Search the data below for "interface"; list each line that holds it.

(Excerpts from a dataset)

Start of Block

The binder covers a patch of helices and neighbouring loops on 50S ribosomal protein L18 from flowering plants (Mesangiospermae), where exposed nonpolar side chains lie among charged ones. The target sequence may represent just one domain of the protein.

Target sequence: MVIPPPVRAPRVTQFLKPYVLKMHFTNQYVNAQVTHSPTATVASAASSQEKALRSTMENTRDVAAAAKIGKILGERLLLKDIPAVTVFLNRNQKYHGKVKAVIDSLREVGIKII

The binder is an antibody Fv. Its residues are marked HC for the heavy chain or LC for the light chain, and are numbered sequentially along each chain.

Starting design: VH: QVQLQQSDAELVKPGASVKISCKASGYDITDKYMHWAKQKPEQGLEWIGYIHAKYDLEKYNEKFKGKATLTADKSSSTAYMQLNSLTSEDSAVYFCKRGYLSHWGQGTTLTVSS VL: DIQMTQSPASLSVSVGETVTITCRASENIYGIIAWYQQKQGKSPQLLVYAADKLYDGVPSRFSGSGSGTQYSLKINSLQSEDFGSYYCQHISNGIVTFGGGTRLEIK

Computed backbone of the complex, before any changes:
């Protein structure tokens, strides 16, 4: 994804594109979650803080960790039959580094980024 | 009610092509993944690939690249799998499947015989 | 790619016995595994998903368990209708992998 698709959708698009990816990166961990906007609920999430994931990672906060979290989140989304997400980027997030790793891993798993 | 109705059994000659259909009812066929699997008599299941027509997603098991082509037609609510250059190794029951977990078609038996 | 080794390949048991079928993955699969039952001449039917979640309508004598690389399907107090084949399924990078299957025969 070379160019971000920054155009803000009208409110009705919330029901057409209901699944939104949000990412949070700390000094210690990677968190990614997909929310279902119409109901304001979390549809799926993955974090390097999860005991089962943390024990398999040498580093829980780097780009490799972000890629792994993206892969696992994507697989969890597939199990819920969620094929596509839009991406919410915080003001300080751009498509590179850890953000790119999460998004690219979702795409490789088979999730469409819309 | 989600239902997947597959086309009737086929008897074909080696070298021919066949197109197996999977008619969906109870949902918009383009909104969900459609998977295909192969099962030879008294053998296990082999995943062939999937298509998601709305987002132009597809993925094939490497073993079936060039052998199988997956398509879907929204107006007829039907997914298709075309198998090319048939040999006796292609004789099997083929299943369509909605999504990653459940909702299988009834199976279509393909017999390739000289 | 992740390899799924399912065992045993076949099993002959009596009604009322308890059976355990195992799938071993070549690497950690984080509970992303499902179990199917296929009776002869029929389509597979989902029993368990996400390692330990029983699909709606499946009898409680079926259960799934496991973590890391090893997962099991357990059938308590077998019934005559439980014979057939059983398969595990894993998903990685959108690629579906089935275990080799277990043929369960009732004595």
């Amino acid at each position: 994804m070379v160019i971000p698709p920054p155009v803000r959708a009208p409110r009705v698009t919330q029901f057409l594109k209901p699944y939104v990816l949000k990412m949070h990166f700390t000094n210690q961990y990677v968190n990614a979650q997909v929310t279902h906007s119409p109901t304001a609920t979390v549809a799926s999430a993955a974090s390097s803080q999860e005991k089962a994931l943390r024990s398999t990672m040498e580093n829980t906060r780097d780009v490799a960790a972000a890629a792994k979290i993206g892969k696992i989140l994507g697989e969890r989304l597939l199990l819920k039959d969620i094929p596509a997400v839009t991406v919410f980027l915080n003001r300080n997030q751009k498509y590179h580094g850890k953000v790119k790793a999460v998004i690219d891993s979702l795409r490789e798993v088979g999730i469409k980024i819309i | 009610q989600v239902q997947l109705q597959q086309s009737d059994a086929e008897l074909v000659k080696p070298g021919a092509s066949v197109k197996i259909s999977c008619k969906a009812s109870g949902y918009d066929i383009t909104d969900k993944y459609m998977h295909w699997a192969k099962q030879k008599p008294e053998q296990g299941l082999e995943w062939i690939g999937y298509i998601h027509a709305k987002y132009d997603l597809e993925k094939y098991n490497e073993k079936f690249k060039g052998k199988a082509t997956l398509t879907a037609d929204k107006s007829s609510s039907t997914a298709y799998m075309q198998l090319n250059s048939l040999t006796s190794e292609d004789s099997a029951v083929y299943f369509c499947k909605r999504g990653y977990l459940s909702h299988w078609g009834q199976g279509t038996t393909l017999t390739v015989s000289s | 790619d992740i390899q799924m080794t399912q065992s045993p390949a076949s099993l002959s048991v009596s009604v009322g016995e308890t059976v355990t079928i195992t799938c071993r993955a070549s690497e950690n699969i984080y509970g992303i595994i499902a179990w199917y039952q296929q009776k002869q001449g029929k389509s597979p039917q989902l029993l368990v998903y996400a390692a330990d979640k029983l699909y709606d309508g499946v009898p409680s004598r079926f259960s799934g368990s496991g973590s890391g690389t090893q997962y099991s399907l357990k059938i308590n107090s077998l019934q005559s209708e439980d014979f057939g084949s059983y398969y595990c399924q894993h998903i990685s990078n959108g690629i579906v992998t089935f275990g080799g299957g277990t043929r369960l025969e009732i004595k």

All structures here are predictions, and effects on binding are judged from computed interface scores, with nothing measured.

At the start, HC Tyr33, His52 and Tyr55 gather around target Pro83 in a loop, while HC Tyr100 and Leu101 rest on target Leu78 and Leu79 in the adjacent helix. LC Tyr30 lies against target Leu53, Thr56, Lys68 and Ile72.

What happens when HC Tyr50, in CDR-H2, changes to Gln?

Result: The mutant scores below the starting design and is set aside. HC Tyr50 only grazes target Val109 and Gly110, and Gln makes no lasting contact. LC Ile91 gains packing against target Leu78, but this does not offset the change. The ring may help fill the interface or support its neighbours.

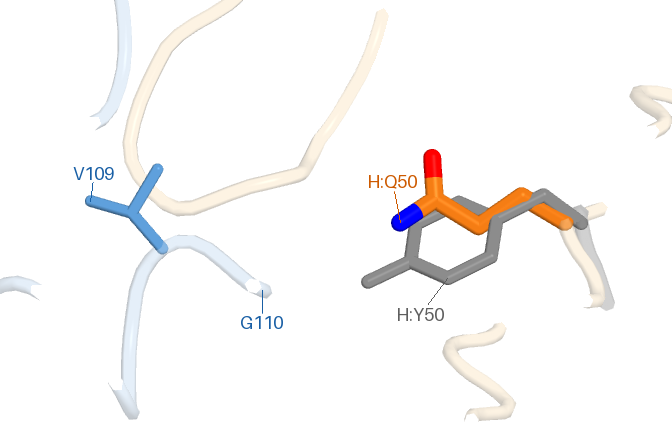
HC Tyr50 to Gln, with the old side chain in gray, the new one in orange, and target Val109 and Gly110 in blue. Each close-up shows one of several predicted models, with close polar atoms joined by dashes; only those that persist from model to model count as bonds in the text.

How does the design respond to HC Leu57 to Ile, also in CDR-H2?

End of Block

- **ANSWER BOX**
All structures here are predictions, and effects on binding are judged from computed interface scores, with nothing measured.
Result: The mutant scores below the starting design and is set aside. HC Tyr50 only grazes target Val109 and Gly110, and Gln makes no lasting contact. LC Ile91 gains packing against target Leu78, but this does not offset the change. The ring may help fill the interface or support its neighbours.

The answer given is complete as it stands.